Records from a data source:
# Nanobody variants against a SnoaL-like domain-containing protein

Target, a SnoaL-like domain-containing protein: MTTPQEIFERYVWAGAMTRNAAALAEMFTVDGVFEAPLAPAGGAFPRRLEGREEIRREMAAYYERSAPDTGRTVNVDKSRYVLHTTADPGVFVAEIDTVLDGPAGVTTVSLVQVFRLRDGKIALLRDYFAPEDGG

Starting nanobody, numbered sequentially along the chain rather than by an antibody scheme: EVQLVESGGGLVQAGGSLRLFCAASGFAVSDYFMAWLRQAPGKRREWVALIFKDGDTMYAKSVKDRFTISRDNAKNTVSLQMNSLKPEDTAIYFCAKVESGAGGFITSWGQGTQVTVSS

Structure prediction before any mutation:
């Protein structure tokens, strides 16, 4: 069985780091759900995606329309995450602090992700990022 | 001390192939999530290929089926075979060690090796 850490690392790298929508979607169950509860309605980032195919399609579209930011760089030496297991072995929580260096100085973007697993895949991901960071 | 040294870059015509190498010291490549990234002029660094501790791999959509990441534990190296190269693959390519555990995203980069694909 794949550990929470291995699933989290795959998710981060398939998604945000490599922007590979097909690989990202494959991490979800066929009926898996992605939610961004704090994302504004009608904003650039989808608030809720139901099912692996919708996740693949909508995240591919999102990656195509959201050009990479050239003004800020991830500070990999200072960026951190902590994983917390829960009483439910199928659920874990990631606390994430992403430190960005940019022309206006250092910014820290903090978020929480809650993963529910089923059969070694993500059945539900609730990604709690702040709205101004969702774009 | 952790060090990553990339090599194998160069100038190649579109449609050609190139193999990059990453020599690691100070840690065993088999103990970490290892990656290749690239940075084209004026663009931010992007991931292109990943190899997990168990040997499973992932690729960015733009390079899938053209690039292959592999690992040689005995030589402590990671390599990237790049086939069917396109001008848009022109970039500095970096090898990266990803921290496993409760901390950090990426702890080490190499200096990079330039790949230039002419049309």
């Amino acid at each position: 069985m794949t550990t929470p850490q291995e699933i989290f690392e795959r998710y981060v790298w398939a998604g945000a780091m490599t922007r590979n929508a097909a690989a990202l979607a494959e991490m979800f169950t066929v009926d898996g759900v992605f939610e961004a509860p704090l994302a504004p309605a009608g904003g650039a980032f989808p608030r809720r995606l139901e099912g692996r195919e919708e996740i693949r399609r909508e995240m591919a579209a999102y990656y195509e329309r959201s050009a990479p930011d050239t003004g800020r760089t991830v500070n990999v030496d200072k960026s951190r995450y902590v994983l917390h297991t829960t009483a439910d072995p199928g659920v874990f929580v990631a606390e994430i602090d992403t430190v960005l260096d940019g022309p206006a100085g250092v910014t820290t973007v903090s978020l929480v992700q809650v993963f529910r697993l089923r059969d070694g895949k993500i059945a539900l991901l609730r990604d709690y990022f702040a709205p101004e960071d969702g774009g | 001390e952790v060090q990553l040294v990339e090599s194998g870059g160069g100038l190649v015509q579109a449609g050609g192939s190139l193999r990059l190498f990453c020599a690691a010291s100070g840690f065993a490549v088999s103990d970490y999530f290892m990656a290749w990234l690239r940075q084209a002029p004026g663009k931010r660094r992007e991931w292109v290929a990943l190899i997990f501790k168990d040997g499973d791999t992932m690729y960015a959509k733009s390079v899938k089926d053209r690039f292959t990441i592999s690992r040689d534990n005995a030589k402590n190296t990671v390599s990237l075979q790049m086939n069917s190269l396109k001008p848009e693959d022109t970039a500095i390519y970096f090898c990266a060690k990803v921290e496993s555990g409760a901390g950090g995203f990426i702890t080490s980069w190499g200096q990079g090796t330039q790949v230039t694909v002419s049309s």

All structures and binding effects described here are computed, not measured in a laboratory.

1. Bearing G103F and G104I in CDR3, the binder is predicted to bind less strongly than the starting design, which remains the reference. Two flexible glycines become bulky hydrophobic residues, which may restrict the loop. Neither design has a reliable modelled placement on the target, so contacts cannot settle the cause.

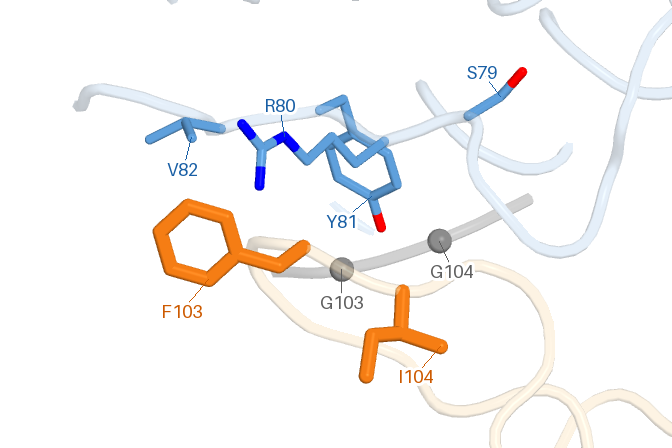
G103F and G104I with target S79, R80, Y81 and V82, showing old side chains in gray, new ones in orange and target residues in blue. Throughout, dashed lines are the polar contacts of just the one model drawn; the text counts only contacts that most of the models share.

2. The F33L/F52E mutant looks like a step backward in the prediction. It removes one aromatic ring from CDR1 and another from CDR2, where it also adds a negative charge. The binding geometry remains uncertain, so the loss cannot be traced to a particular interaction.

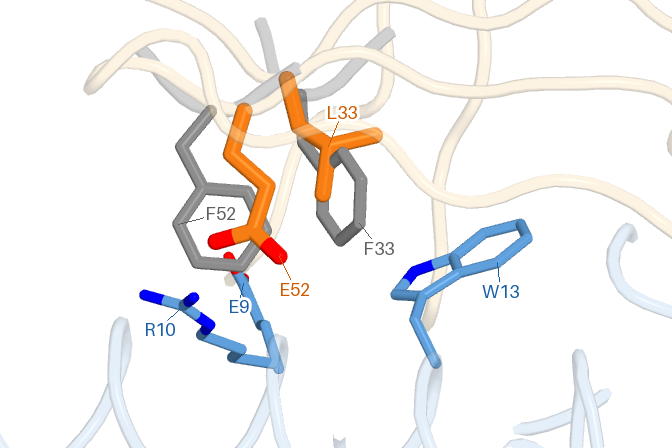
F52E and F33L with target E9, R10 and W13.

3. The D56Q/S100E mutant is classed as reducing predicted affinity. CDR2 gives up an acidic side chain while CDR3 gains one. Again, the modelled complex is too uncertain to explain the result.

> Your task:
Copy out each line in the preceding records that contains "with".

> Exercise response:
G103F and G104I with target S79, R80, Y81 and V82, showing old side chains in gray, new ones in orange and target residues in blue. Throughout, dashed lines are the polar contacts of just the one model drawn; the text counts only contacts that most of the models share.
F52E and F33L with target E9, R10 and W13.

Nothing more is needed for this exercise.